▶ YOUR GOAL: Report how many lines in the records below hold "that", with no other output.

▶ PROVIDED INFORMATION:

Content starts

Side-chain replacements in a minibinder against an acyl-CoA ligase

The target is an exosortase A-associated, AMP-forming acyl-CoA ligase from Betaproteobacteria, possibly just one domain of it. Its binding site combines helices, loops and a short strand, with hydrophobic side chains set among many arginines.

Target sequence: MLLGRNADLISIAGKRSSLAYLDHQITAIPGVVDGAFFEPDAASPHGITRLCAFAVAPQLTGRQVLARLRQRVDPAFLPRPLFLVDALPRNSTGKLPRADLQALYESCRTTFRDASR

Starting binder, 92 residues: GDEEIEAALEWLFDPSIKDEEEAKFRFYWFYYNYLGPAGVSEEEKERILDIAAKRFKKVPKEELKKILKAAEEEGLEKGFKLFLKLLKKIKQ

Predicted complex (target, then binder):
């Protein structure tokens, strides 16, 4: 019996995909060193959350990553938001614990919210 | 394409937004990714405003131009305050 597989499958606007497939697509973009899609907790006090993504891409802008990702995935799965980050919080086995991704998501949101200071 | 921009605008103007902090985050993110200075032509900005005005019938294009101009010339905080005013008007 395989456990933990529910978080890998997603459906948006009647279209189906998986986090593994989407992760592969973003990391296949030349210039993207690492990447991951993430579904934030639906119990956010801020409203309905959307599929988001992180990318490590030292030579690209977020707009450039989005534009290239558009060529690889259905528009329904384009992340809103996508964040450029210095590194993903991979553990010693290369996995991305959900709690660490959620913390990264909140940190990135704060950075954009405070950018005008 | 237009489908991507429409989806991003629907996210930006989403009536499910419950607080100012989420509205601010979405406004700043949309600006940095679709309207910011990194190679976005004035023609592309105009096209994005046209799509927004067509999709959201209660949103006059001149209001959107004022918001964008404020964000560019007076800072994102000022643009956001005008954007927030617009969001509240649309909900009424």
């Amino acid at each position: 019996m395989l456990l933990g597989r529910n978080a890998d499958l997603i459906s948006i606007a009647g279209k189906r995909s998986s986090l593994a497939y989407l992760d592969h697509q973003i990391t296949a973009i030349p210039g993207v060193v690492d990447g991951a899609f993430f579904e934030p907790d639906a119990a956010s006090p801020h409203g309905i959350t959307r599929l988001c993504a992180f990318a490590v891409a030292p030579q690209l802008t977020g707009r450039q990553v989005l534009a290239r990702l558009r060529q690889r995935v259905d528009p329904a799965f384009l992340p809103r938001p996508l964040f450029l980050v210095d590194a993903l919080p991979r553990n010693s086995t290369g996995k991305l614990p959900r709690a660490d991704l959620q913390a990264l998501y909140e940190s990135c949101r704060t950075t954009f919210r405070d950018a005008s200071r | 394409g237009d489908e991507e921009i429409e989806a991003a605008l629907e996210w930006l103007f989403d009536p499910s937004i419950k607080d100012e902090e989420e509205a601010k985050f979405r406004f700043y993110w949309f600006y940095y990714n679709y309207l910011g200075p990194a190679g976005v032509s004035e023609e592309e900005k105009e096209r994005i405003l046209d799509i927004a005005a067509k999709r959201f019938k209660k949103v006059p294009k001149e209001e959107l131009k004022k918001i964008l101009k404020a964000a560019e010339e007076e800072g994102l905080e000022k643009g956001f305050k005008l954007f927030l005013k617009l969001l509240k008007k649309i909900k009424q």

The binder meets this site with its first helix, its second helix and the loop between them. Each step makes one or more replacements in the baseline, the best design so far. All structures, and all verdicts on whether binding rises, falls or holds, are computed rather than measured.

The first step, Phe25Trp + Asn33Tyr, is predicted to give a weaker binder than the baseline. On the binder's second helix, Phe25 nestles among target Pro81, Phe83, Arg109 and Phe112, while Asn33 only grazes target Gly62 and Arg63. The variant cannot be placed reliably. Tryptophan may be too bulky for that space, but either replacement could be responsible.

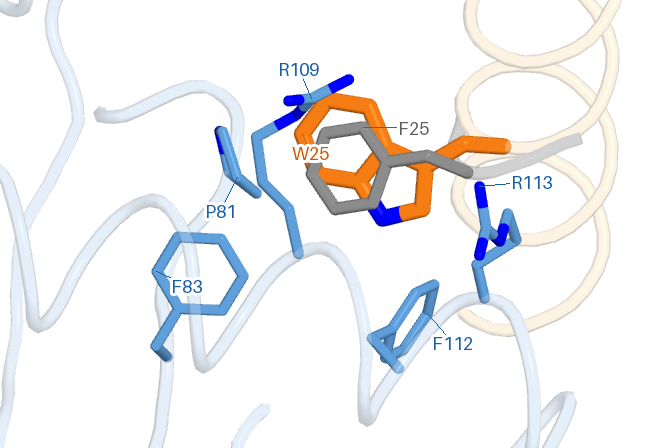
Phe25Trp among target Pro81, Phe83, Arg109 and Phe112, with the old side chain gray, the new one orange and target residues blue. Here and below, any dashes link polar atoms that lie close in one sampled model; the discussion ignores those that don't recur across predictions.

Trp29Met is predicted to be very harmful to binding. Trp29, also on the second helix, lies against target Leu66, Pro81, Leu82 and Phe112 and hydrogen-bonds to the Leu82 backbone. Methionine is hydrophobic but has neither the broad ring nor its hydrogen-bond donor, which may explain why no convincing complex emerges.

Content ends

▶ EXERCISE RESPONSE: 2